- Opening Delimiter -
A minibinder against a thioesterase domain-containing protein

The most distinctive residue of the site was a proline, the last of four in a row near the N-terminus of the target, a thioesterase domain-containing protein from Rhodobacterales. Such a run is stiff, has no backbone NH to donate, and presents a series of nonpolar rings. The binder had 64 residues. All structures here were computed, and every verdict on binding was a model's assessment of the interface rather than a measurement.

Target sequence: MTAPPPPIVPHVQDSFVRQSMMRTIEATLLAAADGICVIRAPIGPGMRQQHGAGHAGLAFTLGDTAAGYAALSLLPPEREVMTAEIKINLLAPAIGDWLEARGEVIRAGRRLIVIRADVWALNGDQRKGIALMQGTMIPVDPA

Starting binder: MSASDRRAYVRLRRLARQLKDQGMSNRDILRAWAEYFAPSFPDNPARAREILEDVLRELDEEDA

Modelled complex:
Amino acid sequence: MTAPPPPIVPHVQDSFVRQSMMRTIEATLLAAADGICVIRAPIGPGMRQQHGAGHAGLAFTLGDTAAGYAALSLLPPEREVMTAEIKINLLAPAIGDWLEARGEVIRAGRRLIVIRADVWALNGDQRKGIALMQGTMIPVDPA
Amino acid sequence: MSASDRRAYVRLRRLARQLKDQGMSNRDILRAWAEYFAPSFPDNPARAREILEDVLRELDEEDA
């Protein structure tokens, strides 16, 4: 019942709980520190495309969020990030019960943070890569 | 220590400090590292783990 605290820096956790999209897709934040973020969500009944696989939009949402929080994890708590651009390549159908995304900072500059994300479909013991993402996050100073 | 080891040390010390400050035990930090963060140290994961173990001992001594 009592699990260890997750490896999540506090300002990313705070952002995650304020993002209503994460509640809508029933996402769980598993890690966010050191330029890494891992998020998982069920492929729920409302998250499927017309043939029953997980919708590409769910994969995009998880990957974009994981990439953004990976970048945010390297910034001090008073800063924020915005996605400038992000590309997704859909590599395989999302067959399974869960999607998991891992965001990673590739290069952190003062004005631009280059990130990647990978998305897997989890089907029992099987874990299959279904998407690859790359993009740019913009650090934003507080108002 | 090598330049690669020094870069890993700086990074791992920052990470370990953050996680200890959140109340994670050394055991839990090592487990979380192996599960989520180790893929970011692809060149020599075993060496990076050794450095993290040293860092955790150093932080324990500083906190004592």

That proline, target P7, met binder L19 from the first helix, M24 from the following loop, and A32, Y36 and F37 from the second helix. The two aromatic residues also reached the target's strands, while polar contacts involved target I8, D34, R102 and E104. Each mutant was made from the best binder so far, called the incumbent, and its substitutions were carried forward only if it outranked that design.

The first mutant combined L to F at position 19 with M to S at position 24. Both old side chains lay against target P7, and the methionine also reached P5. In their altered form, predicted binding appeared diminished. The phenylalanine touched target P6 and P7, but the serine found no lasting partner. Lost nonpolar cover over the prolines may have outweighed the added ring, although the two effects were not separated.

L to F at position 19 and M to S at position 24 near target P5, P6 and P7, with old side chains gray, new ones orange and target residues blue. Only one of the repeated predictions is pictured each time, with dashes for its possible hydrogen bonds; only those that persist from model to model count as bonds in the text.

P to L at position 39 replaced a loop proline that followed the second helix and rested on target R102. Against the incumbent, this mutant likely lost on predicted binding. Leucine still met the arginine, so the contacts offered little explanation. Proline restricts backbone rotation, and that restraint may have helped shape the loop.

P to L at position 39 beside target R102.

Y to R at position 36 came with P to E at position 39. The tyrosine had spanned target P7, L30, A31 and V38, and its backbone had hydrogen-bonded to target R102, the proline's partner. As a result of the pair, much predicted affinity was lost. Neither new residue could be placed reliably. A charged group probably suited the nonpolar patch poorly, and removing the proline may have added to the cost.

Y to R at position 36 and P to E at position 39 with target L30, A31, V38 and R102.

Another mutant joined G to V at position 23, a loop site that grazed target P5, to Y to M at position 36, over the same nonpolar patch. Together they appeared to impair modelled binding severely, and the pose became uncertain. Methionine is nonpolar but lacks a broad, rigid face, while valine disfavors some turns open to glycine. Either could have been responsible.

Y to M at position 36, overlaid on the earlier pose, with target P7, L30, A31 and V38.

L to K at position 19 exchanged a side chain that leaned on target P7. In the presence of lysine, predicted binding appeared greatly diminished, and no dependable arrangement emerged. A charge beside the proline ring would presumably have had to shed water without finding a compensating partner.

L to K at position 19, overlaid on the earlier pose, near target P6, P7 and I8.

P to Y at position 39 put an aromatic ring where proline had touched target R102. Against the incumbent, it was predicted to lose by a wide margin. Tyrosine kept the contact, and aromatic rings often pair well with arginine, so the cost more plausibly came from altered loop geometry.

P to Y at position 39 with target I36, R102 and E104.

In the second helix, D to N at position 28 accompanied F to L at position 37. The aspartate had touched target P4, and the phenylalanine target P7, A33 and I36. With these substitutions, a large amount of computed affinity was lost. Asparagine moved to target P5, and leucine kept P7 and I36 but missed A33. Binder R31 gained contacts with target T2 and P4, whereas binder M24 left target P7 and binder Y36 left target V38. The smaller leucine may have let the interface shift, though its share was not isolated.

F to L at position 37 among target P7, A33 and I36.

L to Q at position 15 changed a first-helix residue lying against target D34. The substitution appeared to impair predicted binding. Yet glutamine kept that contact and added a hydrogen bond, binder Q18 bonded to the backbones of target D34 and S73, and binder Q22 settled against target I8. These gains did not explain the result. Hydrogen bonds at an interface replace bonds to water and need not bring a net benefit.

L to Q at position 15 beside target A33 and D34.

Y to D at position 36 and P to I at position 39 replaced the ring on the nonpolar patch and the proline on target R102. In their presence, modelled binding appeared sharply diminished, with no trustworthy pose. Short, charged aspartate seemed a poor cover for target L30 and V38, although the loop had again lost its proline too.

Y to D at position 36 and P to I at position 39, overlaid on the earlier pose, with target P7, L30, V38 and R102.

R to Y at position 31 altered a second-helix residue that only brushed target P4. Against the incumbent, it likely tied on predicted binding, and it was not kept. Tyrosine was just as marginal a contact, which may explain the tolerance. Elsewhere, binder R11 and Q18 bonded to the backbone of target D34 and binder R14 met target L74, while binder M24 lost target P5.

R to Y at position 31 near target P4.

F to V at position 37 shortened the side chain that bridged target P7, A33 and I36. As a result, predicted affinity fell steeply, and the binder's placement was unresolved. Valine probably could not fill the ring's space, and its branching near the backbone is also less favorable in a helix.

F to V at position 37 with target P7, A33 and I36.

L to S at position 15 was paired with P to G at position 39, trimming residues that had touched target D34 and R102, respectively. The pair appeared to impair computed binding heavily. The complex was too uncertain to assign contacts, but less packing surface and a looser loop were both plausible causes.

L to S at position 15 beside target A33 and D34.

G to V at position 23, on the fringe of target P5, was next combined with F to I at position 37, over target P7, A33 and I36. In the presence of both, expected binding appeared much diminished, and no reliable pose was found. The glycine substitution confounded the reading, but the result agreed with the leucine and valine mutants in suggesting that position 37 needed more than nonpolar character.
- Closing Delimiter -
#### [PROBLEM REQUIREMENTS]
Return each line of the data where the word "likely" appears.

#### [WRITTEN ANSWER]
P to L at position 39 replaced a loop proline that followed the second helix and rested on target R102. Against the incumbent, this mutant likely lost on predicted binding. Leucine still met the arginine, so the contacts offered little explanation. Proline restricts backbone rotation, and that restraint may have helped shape the loop.
R to Y at position 31 altered a second-helix residue that only brushed target P4. Against the incumbent, it likely tied on predicted binding, and it was not kept. Tyrosine was just as marginal a contact, which may explain the tolerance. Elsewhere, binder R11 and Q18 bonded to the backbone of target D34 and binder R14 met target L74, while binder M24 lost target P5.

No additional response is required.